希望之星号,这艘曾经承载着文明最后火种的、骄傲的方舟,如今已几乎无法从“船”这个称谓中辨认出它昔日的荣光。

    它更像是一块被无形巨力反复揉捏、撕裂、灼烧后,又强行粘合在一起的、巨大的、扭曲的金属残骸,拖曳着几乎微不可察的能量尾迹,在绝对零度的虚空中,如同濒死的巨兽最后的喘息,缓缓滑入那片被称为“薄暮帷幕”的星际尘埃云。

    这片尘埃云规模并不宏大,横亘在“万象熔炉”狂暴辐射带的边缘,如同一道稀薄、黯淡的灰色纱幔,将熔炉那令人心悸的疯狂光芒与外部相对“正常”的星空隔开。

    云中物质稀薄,主要由冰冷的星际尘埃、细碎的水冰颗粒、以及稀薄的氢氦气体构成,内部引力微弱,空间结构相对稳定,是宇宙中常见的、不起眼的荒芜地带。

    对此刻的希望之星号而言,这里却是不折不扣的救命稻草,是能提供最后一丝隐蔽与喘息之机的、脆弱的避风港。

    飞船(如果还能称为飞船)的姿态调整推进器发出最后几下有气无力的嘶鸣,勉强抵消了进入尘埃云时微弱的阻力,然后彻底熄火。

    希望之星号失去了所有主动动力,仅凭着惯性,在冰冷、稀薄的尘埃颗粒中,开始了无声的、随波逐流般的缓慢漂浮。

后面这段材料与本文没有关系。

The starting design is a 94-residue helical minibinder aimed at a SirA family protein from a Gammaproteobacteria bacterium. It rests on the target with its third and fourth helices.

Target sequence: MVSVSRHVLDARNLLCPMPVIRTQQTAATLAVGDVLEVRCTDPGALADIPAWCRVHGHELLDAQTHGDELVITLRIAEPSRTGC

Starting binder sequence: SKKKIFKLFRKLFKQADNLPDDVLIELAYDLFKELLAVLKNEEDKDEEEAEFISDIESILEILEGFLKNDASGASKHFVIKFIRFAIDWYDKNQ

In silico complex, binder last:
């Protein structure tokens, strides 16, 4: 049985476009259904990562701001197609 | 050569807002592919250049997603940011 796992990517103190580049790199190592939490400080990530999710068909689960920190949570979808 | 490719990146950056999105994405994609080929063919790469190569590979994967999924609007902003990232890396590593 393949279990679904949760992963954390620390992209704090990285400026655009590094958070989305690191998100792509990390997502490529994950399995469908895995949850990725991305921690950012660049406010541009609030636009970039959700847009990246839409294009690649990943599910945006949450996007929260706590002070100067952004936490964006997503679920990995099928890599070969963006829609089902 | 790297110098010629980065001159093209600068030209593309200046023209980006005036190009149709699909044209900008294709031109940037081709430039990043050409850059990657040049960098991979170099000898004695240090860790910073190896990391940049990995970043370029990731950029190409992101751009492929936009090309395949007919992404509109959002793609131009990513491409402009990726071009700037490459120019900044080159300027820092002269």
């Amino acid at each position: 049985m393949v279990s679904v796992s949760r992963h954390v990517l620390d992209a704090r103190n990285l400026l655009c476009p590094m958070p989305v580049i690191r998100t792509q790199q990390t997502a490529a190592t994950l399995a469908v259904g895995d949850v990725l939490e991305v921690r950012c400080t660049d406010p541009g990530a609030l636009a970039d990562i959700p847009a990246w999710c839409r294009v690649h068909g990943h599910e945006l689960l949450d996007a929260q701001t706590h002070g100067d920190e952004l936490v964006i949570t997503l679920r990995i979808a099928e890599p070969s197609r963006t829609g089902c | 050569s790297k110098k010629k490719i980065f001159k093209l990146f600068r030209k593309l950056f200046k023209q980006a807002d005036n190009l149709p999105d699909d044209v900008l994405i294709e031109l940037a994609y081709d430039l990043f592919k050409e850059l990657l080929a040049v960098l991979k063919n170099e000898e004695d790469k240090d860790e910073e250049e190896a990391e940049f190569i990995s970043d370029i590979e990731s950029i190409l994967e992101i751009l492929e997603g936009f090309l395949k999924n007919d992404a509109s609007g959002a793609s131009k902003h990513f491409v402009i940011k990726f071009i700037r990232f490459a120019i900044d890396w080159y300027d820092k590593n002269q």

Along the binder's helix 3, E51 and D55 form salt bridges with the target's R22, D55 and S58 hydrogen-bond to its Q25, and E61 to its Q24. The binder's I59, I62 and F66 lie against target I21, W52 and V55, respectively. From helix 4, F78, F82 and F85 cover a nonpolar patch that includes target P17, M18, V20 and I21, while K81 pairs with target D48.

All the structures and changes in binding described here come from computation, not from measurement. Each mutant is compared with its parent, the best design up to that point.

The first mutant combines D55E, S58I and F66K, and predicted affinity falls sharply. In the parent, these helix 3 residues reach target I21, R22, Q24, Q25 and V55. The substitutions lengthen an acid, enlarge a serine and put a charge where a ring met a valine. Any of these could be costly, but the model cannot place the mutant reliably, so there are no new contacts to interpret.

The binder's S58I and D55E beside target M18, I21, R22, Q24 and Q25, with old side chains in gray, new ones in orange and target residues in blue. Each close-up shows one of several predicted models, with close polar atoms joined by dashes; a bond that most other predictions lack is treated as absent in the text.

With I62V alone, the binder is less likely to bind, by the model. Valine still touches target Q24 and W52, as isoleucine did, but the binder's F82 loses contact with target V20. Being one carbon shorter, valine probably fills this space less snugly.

    没有引擎的嗡鸣,没有能量管道的流动声,只有船体金属因温度骤变和内部应力而发出的、细微的、令人牙酸的“咯吱”声,以及偶尔从船体破损处泄漏出的、微不可闻的能量或气体的嘶嘶声,如同垂死者最后的、不规律的脉搏。

    船舱内,更是地狱般的景象。

    应急照明的冷光勉强驱散了最浓重的黑暗,却在断壁残垣和扭曲的金属结构上投下狰狞、摇曳的阴影。

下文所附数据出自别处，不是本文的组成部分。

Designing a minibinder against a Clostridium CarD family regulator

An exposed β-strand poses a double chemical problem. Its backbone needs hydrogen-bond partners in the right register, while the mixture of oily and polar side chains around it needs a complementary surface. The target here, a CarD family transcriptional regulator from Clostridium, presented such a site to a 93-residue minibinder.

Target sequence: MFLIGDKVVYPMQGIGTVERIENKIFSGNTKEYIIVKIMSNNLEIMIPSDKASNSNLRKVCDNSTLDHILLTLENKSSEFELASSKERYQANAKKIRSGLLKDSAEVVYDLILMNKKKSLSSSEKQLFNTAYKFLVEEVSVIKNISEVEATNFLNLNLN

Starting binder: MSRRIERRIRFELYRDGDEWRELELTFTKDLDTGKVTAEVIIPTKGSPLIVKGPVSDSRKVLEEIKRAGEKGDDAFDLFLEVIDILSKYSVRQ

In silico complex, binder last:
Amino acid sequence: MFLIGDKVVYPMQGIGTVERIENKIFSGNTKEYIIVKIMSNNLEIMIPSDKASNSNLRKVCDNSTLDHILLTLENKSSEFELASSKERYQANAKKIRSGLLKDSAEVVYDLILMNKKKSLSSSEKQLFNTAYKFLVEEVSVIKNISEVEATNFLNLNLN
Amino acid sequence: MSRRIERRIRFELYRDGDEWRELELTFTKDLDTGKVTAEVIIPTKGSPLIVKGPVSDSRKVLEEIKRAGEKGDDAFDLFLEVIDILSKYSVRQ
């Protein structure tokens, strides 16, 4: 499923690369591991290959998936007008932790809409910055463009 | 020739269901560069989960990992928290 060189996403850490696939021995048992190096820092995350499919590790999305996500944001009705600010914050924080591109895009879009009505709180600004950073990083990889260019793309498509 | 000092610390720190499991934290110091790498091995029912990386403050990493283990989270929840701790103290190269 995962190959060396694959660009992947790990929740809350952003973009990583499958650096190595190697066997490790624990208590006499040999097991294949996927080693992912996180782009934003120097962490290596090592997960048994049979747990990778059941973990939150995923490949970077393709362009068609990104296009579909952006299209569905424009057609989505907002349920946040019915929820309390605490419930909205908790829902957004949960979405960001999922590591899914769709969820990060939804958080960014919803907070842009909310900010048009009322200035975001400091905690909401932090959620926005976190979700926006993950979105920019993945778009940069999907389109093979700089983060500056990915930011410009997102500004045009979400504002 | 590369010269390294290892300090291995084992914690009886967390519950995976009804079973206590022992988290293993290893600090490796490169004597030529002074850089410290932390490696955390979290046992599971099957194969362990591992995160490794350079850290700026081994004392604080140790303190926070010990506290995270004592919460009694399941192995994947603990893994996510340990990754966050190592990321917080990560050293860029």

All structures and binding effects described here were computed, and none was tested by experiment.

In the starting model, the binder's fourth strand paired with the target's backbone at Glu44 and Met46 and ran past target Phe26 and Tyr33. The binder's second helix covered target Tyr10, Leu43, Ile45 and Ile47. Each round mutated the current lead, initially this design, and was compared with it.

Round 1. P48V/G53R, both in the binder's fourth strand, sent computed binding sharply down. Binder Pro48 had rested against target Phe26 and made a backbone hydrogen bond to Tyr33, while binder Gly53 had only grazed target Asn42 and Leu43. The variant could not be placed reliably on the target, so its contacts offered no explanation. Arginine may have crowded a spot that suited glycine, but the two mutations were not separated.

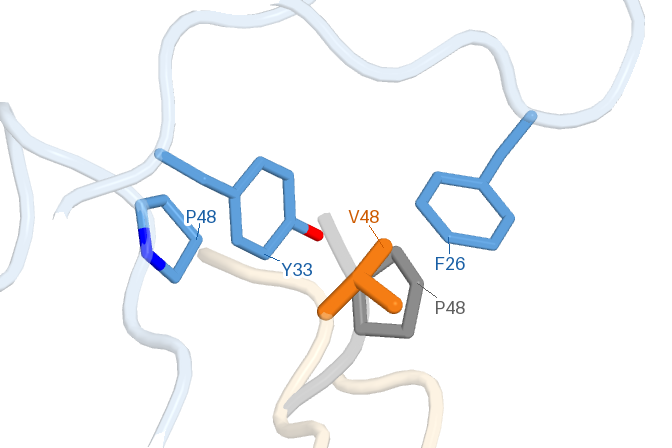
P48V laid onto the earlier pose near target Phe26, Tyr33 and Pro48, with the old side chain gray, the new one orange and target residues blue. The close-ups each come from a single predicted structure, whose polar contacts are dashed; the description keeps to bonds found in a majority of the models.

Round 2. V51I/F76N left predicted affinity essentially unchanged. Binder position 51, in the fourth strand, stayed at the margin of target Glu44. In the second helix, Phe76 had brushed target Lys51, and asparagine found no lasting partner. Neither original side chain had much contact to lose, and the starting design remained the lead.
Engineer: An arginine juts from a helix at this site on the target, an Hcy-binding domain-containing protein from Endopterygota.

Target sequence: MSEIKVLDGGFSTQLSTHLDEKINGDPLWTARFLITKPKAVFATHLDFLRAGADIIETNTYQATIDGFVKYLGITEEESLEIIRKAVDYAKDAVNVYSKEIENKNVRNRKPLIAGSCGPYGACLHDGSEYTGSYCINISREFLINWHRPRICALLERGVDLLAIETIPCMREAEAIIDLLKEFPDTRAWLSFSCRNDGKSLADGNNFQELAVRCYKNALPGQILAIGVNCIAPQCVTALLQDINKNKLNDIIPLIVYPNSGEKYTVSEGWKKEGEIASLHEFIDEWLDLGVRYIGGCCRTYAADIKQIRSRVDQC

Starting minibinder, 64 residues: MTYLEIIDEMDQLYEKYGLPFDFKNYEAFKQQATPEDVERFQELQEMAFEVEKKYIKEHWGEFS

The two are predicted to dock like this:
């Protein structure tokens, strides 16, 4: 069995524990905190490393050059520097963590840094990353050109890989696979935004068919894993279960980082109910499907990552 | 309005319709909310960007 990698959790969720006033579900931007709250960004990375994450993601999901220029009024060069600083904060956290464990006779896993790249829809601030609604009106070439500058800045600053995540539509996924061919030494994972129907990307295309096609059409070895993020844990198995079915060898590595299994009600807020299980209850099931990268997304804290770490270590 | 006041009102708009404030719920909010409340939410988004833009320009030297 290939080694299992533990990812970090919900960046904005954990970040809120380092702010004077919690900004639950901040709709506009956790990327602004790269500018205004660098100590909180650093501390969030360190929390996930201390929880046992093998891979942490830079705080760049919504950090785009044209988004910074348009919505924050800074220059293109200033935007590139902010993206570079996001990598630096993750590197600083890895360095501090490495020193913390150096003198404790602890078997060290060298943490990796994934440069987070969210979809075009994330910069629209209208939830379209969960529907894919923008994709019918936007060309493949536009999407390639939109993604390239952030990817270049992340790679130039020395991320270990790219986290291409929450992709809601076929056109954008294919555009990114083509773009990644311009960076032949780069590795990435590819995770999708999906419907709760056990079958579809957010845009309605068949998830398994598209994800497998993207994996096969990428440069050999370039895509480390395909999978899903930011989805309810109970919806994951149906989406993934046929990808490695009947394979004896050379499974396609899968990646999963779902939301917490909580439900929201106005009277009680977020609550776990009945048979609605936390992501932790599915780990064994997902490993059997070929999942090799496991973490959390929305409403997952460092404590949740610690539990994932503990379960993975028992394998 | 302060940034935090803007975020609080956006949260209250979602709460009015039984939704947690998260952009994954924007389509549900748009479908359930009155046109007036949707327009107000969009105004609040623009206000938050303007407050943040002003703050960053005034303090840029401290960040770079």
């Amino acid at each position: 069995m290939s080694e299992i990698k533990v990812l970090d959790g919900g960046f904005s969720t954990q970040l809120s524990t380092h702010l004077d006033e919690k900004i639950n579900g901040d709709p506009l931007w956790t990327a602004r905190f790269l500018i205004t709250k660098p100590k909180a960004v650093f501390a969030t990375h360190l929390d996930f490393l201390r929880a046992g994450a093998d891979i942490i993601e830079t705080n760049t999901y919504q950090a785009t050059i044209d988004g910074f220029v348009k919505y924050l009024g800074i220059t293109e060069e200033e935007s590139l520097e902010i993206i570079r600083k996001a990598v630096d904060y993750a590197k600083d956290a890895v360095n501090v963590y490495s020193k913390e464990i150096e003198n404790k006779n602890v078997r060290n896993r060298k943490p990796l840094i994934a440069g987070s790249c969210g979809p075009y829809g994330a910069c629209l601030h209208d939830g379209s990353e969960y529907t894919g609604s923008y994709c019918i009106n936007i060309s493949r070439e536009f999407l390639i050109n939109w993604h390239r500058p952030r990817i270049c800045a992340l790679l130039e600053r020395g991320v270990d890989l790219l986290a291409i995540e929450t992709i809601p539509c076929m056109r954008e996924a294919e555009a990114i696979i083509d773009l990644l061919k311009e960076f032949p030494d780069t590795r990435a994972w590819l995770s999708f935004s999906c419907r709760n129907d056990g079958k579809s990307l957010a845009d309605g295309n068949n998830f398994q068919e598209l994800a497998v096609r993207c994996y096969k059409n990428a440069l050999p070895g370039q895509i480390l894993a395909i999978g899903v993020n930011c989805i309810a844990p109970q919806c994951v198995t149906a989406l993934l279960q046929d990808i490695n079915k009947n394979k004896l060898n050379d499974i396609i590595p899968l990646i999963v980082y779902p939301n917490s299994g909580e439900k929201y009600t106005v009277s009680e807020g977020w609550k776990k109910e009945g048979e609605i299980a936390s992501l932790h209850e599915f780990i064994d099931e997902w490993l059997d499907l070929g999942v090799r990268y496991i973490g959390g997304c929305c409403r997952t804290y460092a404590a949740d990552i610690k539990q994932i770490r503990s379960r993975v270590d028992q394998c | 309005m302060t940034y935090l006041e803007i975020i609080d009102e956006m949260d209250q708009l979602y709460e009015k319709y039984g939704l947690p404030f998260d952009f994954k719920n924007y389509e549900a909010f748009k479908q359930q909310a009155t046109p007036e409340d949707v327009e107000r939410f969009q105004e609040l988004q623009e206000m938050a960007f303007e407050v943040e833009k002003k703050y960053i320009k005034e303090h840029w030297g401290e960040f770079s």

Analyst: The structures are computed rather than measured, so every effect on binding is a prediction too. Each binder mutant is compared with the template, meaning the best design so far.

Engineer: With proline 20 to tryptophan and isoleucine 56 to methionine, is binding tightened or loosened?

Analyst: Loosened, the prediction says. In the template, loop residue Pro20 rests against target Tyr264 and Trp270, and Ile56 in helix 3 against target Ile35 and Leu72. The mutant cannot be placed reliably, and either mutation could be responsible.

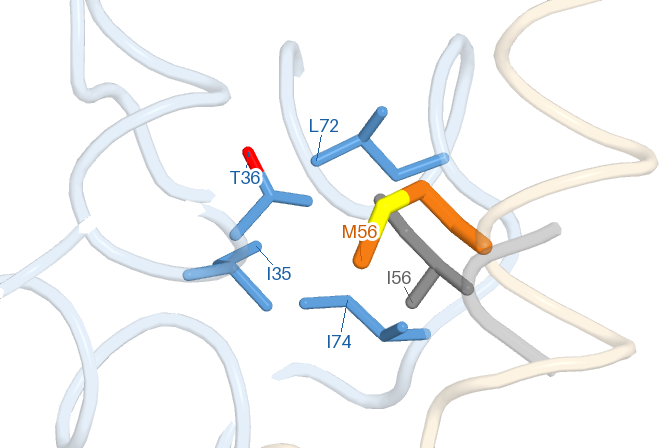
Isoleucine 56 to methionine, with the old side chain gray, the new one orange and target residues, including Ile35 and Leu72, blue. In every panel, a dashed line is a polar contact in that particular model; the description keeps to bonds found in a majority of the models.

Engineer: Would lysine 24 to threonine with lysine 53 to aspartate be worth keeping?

    空气中弥漫着刺鼻的混合气味:能量过载后的臭氧焦糊味、金属熔融冷却后的腥气、各种泄露的化学制剂与冷却液的怪异甜腻、以及……最令人心碎的、淡淡的、无法完全消散的、意识消散后残留的“信息尘埃”的悲怆感,混合着真实存在的、微弱的血腥气(来自重伤员意识模拟的剧烈痛苦反馈)。

    温度低得可怕,即使有残存的维生系统在最低功耗下艰难维持,寒气依然如同无孔不入的幽灵,渗透每一寸空间,在破损的控制面板和扭曲的金属表面凝结出一层薄薄的、灰白色的霜。

    大部分区域沉浸在死寂之中。

    只有医疗区的方向,偶尔传来压抑到极致的、痛苦的呻吟,或医疗无人机(所剩无几且大多带伤)移动时发出的、细微的金属摩擦声。

    许多船员直接倒在自己的工作岗位上,或蜷缩在相对完好的角落,因重伤、过度消耗、或纯粹的精神崩溃而陷入深度昏迷或意识沉寂。

    少数还能保持基本清醒的,也个个脸色惨白如纸(意识投影),眼神空洞或充满血丝,默默地、机械地处理着自己或身边同伴的伤口,或是试图修复身边最关键、最基础的设备,动作缓慢而僵硬,仿佛每一个简单的指令都需要耗费巨大的意志力。

    主控室,这艘船曾经的“大脑”与“心脏”,如今是重灾区中的重灾区。

    控制台大半熄灭、碎裂,裸露的线缆如同被扯断的神经,无力地垂落,偶尔迸发出危险的火花。

    地板上散布着各种碎片和干涸的污渍。

    卡珊靠在唯一还勉强维持着部分功能的、布满蛛网般裂纹的主控制台基座上,感觉连抬起一根手指(虚影)的力气都没有了。

    她的意识深处,与星核连接的地方,依旧传来阵阵虚脱后的钝痛与空旷感,仿佛灵魂被掏空了一大块。

    但更沉重的,是心头那份几乎要将她压垮的、名为“责任”与“损失”的巨石。

    十七个名字,十七个曾经鲜活的面孔,十七份一路同生共死的信任与羁绊……永远地,留在了那片疯狂的熔炉里。

    这份重量,比任何物理的创伤都更令人窒息。

    她的目光,艰难地转向身旁。

    星核悬浮在那里,距离比平时似乎远了一些,仿佛连维持这个距离都耗费了它最后的力量。

    它的光芒……黯淡到几乎与周围的黑暗融为一体。

    只有凑到极近,用全部心神去感受,才能勉强察觉到那一层薄如蝉翼、仿佛随时会破碎的、微弱的乳白色光晕,还在极其缓慢、极其艰难地脉动着,如同风中残烛最后那一点不肯熄灭的火星。

    其表面的三重烙印——秩序、生命、可能性——已经完全隐没,看不到丝毫光芒。

    但卡珊能感觉到,那一丝与星核最深层的、源自艾瑟琳牺牲与“源初”共鸣的连接,依然存在,虽然微弱到几乎无法感知,却如同最坚韧的蛛丝,顽强地牵连着,传递着一丝几乎难以察觉的、纯粹的、温暖的“存在”感。

    它还在。它还“活”着。这个认知,是此刻支撑卡珊没有彻底崩溃的、唯一的支柱。